| PROMPT |
Extract the full set of records, then give each one again exactly.

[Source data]

....

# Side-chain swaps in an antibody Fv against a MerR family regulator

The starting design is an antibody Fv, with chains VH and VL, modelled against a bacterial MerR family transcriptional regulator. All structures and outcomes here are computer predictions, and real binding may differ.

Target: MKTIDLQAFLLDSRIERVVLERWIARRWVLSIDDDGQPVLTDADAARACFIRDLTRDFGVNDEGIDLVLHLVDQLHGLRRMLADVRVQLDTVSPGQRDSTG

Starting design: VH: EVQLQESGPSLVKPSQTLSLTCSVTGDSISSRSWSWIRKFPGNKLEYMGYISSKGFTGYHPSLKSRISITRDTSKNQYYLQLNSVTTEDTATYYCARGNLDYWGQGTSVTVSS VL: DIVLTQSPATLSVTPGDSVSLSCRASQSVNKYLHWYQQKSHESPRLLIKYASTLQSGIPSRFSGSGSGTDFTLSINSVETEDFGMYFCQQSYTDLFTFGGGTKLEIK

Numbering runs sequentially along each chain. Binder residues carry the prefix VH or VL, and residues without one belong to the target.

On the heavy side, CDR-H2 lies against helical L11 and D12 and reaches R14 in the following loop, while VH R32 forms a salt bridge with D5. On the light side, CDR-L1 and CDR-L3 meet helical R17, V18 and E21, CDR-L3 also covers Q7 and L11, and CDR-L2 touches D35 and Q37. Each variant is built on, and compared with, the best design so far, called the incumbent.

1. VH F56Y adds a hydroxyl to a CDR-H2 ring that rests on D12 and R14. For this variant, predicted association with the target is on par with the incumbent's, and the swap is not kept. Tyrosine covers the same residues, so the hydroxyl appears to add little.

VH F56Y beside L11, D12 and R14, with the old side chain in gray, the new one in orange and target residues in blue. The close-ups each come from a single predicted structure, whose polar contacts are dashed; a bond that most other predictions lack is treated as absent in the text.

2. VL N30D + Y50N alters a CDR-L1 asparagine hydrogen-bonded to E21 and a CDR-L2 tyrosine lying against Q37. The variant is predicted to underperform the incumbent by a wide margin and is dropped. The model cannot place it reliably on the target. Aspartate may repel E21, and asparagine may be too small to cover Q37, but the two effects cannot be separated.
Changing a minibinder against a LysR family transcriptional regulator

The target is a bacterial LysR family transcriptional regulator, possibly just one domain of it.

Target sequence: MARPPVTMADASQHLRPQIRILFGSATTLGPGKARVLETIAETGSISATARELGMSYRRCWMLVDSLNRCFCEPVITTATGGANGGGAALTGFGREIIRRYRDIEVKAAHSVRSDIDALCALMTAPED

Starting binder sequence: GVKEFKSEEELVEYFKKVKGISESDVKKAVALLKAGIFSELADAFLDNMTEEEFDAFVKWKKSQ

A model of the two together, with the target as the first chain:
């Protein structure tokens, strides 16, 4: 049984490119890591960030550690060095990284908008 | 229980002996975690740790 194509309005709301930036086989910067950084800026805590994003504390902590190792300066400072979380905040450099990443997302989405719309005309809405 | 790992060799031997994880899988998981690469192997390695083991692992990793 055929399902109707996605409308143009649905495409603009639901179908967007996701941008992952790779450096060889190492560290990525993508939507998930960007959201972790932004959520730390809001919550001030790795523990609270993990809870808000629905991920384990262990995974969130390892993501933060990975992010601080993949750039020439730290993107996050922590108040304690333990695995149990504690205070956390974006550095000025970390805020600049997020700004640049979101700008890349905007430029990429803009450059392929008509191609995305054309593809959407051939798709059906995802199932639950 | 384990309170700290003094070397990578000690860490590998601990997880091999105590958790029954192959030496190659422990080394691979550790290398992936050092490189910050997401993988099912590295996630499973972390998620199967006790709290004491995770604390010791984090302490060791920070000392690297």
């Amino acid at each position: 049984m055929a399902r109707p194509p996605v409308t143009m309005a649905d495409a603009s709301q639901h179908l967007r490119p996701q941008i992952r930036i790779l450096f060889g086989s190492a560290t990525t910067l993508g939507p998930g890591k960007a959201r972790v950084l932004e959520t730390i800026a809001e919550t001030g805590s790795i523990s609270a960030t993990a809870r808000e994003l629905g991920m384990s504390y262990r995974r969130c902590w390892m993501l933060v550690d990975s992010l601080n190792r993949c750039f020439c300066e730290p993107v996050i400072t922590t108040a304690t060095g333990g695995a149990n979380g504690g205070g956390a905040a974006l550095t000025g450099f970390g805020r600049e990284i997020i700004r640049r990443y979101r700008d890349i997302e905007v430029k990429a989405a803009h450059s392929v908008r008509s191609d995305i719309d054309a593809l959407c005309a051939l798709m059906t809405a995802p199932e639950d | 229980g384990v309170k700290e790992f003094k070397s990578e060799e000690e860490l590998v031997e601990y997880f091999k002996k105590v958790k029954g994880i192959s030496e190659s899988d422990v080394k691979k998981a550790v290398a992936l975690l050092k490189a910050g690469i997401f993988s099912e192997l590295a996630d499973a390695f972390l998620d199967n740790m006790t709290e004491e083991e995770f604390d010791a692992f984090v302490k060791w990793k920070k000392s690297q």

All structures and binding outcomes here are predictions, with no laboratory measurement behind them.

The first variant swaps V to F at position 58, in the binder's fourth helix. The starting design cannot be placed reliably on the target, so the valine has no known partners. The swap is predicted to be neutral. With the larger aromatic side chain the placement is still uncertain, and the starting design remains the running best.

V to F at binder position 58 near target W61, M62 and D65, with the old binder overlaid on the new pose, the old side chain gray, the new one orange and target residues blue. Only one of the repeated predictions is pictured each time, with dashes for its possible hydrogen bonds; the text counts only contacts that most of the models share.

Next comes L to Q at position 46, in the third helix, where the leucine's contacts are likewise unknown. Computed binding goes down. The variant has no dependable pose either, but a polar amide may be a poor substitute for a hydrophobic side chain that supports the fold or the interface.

....

| EXERCISE RESULT |
# Side-chain swaps in an antibody Fv against a MerR family regulator

The starting design is an antibody Fv, with chains VH and VL, modelled against a bacterial MerR family transcriptional regulator. All structures and outcomes here are computer predictions, and real binding may differ.

Target: MKTIDLQAFLLDSRIERVVLERWIARRWVLSIDDDGQPVLTDADAARACFIRDLTRDFGVNDEGIDLVLHLVDQLHGLRRMLADVRVQLDTVSPGQRDSTG

Starting design: VH: EVQLQESGPSLVKPSQTLSLTCSVTGDSISSRSWSWIRKFPGNKLEYMGYISSKGFTGYHPSLKSRISITRDTSKNQYYLQLNSVTTEDTATYYCARGNLDYWGQGTSVTVSS VL: DIVLTQSPATLSVTPGDSVSLSCRASQSVNKYLHWYQQKSHESPRLLIKYASTLQSGIPSRFSGSGSGTDFTLSINSVETEDFGMYFCQQSYTDLFTFGGGTKLEIK

Numbering runs sequentially along each chain. Binder residues carry the prefix VH or VL, and residues without one belong to the target.

On the heavy side, CDR-H2 lies against helical L11 and D12 and reaches R14 in the following loop, while VH R32 forms a salt bridge with D5. On the light side, CDR-L1 and CDR-L3 meet helical R17, V18 and E21, CDR-L3 also covers Q7 and L11, and CDR-L2 touches D35 and Q37. Each variant is built on, and compared with, the best design so far, called the incumbent.

1. VH F56Y adds a hydroxyl to a CDR-H2 ring that rests on D12 and R14. For this variant, predicted association with the target is on par with the incumbent's, and the swap is not kept. Tyrosine covers the same residues, so the hydroxyl appears to add little.

VH F56Y beside L11, D12 and R14, with the old side chain in gray, the new one in orange and target residues in blue. The close-ups each come from a single predicted structure, whose polar contacts are dashed; a bond that most other predictions lack is treated as absent in the text.

2. VL N30D + Y50N alters a CDR-L1 asparagine hydrogen-bonded to E21 and a CDR-L2 tyrosine lying against Q37. The variant is predicted to underperform the incumbent by a wide margin and is dropped. The model cannot place it reliably on the target. Aspartate may repel E21, and asparagine may be too small to cover Q37, but the two effects cannot be separated.
Changing a minibinder against a LysR family transcriptional regulator

The target is a bacterial LysR family transcriptional regulator, possibly just one domain of it.

Target sequence: MARPPVTMADASQHLRPQIRILFGSATTLGPGKARVLETIAETGSISATARELGMSYRRCWMLVDSLNRCFCEPVITTATGGANGGGAALTGFGREIIRRYRDIEVKAAHSVRSDIDALCALMTAPED

Starting binder sequence: GVKEFKSEEELVEYFKKVKGISESDVKKAVALLKAGIFSELADAFLDNMTEEEFDAFVKWKKSQ

A model of the two together, with the target as the first chain:
């Protein structure tokens, strides 16, 4: 049984490119890591960030550690060095990284908008 | 229980002996975690740790 194509309005709301930036086989910067950084800026805590994003504390902590190792300066400072979380905040450099990443997302989405719309005309809405 | 790992060799031997994880899988998981690469192997390695083991692992990793 055929399902109707996605409308143009649905495409603009639901179908967007996701941008992952790779450096060889190492560290990525993508939507998930960007959201972790932004959520730390809001919550001030790795523990609270993990809870808000629905991920384990262990995974969130390892993501933060990975992010601080993949750039020439730290993107996050922590108040304690333990695995149990504690205070956390974006550095000025970390805020600049997020700004640049979101700008890349905007430029990429803009450059392929008509191609995305054309593809959407051939798709059906995802199932639950 | 384990309170700290003094070397990578000690860490590998601990997880091999105590958790029954192959030496190659422990080394691979550790290398992936050092490189910050997401993988099912590295996630499973972390998620199967006790709290004491995770604390010791984090302490060791920070000392690297």
């Amino acid at each position: 049984m055929a399902r109707p194509p996605v409308t143009m309005a649905d495409a603009s709301q639901h179908l967007r490119p996701q941008i992952r930036i790779l450096f060889g086989s190492a560290t990525t910067l993508g939507p998930g890591k960007a959201r972790v950084l932004e959520t730390i800026a809001e919550t001030g805590s790795i523990s609270a960030t993990a809870r808000e994003l629905g991920m384990s504390y262990r995974r969130c902590w390892m993501l933060v550690d990975s992010l601080n190792r993949c750039f020439c300066e730290p993107v996050i400072t922590t108040a304690t060095g333990g695995a149990n979380g504690g205070g956390a905040a974006l550095t000025g450099f970390g805020r600049e990284i997020i700004r640049r990443y979101r700008d890349i997302e905007v430029k990429a989405a803009h450059s392929v908008r008509s191609d995305i719309d054309a593809l959407c005309a051939l798709m059906t809405a995802p199932e639950d | 229980g384990v309170k700290e790992f003094k070397s990578e060799e000690e860490l590998v031997e601990y997880f091999k002996k105590v958790k029954g994880i192959s030496e190659s899988d422990v080394k691979k998981a550790v290398a992936l975690l050092k490189a910050g690469i997401f993988s099912e192997l590295a996630d499973a390695f972390l998620d199967n740790m006790t709290e004491e083991e995770f604390d010791a692992f984090v302490k060791w990793k920070k000392s690297q």

All structures and binding outcomes here are predictions, with no laboratory measurement behind them.

The first variant swaps V to F at position 58, in the binder's fourth helix. The starting design cannot be placed reliably on the target, so the valine has no known partners. The swap is predicted to be neutral. With the larger aromatic side chain the placement is still uncertain, and the starting design remains the running best.

V to F at binder position 58 near target W61, M62 and D65, with the old binder overlaid on the new pose, the old side chain gray, the new one orange and target residues blue. Only one of the repeated predictions is pictured each time, with dashes for its possible hydrogen bonds; the text counts only contacts that most of the models share.

Next comes L to Q at position 46, in the third helix, where the leucine's contacts are likewise unknown. Computed binding goes down. The variant has no dependable pose either, but a polar amide may be a poor substitute for a hydrophobic side chain that supports the fold or the interface.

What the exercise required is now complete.